-- EXERCISE AIM --
Begin at the top of the records and copy each line exactly. The line containing "How do I read the positions?" is the last one to include.

-- DATA SECTION --

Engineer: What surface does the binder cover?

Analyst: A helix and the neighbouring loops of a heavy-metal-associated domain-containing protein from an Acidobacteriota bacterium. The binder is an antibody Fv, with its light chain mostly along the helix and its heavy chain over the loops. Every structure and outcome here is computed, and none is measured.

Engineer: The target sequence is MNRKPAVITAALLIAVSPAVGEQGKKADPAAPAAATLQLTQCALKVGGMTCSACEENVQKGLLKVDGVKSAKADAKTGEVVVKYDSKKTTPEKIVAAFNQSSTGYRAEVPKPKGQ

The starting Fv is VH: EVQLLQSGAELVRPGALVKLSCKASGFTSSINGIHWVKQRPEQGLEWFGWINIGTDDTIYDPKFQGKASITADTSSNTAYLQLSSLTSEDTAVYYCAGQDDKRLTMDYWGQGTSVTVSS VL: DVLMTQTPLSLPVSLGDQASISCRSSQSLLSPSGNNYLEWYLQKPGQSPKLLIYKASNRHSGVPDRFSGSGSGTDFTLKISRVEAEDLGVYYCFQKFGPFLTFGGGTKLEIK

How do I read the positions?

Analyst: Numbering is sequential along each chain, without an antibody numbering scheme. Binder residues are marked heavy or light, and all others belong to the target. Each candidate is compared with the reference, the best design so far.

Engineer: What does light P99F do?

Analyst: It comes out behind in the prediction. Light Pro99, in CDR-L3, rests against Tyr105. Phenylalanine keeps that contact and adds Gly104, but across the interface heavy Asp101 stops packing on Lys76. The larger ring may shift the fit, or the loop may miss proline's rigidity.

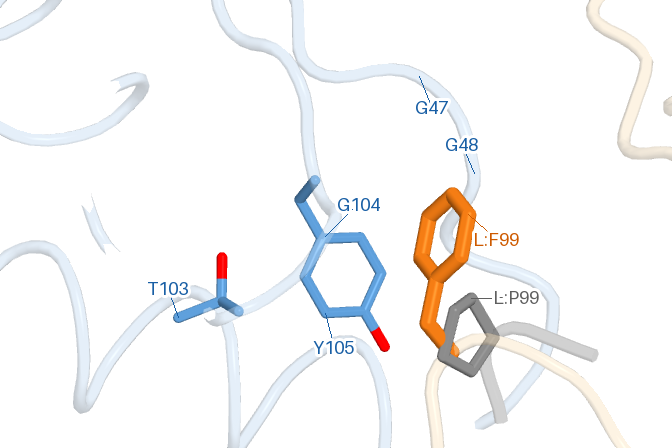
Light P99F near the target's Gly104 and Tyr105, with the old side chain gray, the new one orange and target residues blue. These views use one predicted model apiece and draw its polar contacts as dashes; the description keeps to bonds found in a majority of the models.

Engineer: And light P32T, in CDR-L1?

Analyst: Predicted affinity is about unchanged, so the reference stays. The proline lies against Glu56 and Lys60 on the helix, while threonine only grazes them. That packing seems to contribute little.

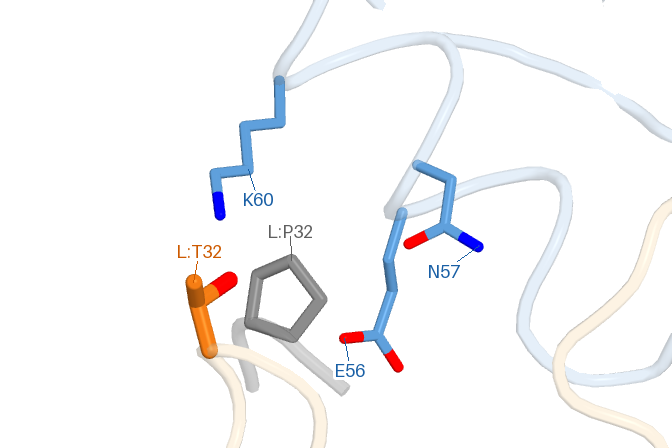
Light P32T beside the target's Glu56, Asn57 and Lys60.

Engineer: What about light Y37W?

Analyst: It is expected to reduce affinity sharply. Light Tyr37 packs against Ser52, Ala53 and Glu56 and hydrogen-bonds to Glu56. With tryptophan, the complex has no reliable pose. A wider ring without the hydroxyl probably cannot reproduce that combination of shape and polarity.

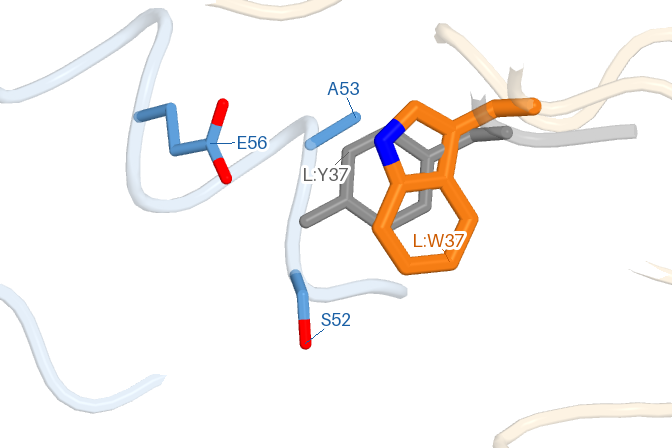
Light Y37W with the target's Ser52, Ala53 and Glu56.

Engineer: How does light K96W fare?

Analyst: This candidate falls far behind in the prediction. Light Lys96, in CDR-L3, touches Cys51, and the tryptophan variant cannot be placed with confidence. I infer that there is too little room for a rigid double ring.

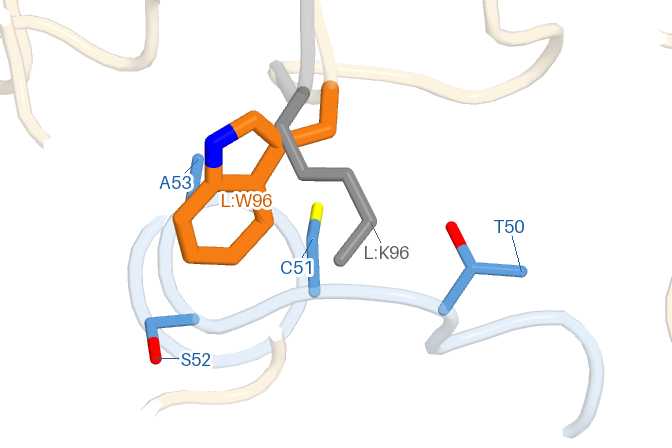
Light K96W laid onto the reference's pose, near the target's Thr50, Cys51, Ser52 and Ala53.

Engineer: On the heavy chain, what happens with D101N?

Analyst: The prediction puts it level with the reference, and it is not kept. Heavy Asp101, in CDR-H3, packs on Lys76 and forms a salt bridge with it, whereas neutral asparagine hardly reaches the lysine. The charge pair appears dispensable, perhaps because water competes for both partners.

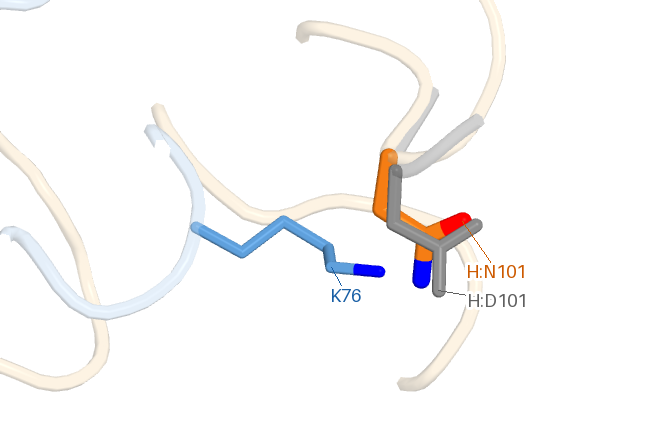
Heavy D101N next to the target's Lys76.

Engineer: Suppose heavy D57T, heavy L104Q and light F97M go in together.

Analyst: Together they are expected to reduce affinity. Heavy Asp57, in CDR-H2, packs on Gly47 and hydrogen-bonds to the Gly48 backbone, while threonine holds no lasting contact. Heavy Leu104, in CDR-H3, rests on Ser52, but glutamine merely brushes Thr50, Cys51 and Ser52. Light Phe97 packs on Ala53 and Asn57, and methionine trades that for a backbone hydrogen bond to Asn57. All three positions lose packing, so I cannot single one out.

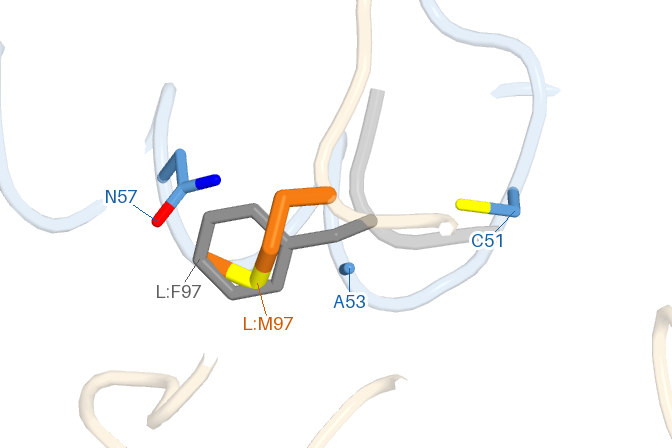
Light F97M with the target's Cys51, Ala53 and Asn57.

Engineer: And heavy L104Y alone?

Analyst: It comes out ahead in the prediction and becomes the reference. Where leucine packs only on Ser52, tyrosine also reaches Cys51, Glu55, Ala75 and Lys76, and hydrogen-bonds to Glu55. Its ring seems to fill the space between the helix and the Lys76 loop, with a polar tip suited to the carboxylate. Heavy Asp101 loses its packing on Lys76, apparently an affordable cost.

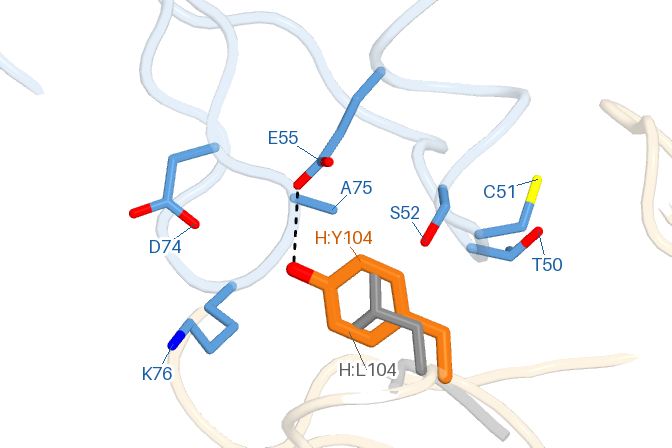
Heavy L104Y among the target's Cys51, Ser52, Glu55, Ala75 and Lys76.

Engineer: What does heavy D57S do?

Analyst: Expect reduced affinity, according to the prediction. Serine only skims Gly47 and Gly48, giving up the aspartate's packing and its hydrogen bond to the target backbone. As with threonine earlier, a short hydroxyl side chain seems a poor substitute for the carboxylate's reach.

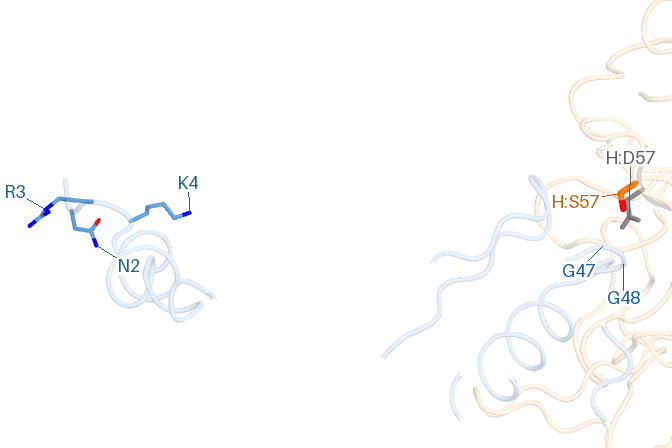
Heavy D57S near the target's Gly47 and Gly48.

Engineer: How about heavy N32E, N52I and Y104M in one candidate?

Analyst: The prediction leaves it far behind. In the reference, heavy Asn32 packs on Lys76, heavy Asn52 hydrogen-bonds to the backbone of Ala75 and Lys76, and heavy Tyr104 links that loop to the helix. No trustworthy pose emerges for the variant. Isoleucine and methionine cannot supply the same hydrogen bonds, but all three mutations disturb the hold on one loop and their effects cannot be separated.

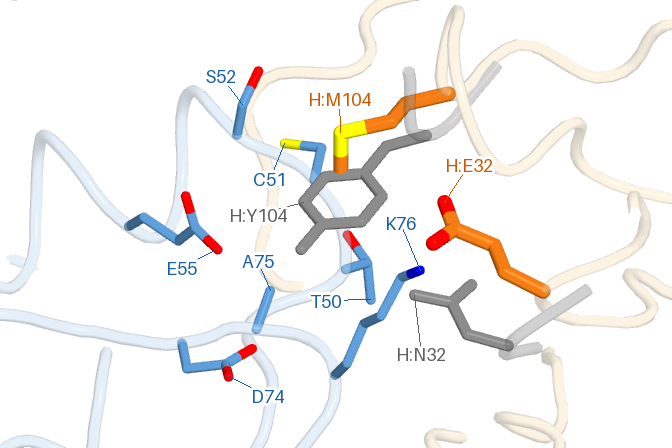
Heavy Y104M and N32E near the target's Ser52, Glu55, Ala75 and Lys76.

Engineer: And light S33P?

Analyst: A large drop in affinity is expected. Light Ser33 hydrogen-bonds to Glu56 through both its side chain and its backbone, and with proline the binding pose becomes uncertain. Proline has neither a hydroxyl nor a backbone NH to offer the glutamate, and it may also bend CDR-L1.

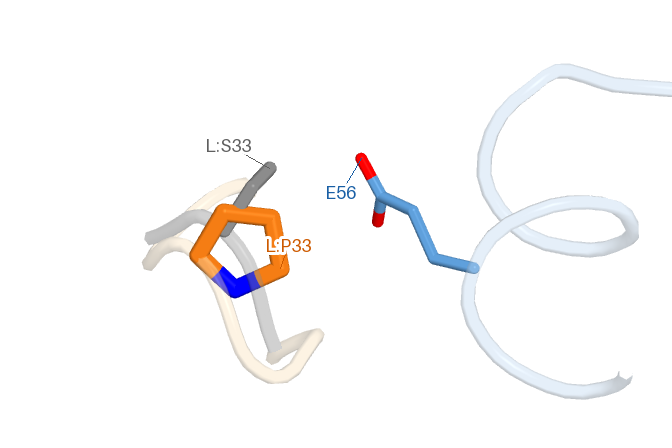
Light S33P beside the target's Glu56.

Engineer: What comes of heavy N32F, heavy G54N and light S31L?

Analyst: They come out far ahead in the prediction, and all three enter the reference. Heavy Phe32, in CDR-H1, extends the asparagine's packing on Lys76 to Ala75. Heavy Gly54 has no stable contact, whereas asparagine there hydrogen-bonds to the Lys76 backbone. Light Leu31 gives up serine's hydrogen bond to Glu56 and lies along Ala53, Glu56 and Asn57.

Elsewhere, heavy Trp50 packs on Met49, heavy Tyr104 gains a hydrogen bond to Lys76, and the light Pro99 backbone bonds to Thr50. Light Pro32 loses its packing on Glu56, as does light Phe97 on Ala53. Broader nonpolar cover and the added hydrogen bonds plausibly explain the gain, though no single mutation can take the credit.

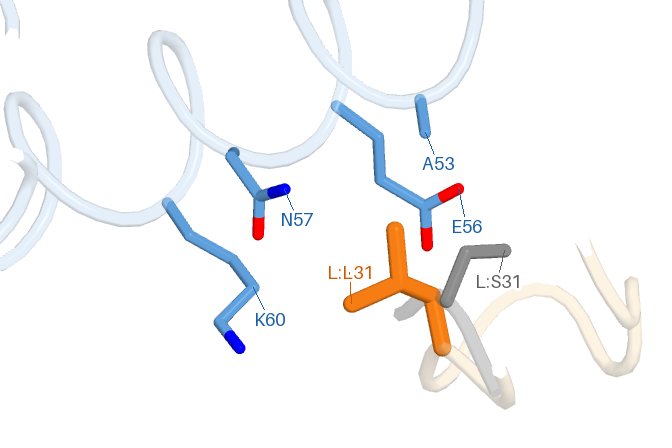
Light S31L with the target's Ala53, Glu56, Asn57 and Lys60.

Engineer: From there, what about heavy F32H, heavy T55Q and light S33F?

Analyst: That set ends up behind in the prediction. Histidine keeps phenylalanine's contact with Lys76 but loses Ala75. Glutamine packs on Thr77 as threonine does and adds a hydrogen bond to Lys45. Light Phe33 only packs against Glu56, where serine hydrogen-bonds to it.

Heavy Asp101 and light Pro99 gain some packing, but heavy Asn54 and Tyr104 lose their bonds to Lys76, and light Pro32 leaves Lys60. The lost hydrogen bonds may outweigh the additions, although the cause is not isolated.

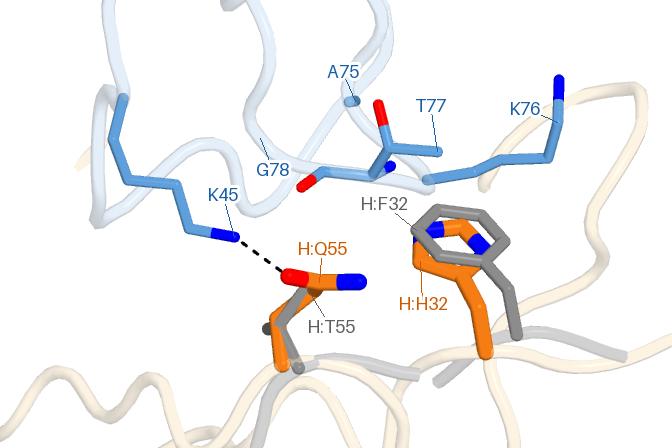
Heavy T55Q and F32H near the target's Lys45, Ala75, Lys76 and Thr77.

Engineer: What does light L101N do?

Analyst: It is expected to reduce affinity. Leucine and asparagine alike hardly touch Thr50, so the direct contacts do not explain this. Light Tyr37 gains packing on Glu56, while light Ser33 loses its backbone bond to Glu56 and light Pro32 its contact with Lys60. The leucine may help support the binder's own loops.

-- SOLUTION TO THE EXERCISE --
Engineer: What surface does the binder cover?

Analyst: A helix and the neighbouring loops of a heavy-metal-associated domain-containing protein from an Acidobacteriota bacterium. The binder is an antibody Fv, with its light chain mostly along the helix and its heavy chain over the loops. Every structure and outcome here is computed, and none is measured.

Engineer: The target sequence is MNRKPAVITAALLIAVSPAVGEQGKKADPAAPAAATLQLTQCALKVGGMTCSACEENVQKGLLKVDGVKSAKADAKTGEVVVKYDSKKTTPEKIVAAFNQSSTGYRAEVPKPKGQ

The starting Fv is VH: EVQLLQSGAELVRPGALVKLSCKASGFTSSINGIHWVKQRPEQGLEWFGWINIGTDDTIYDPKFQGKASITADTSSNTAYLQLSSLTSEDTAVYYCAGQDDKRLTMDYWGQGTSVTVSS VL: DVLMTQTPLSLPVSLGDQASISCRSSQSLLSPSGNNYLEWYLQKPGQSPKLLIYKASNRHSGVPDRFSGSGSGTDFTLKISRVEAEDLGVYYCFQKFGPFLTFGGGTKLEIK

How do I read the positions?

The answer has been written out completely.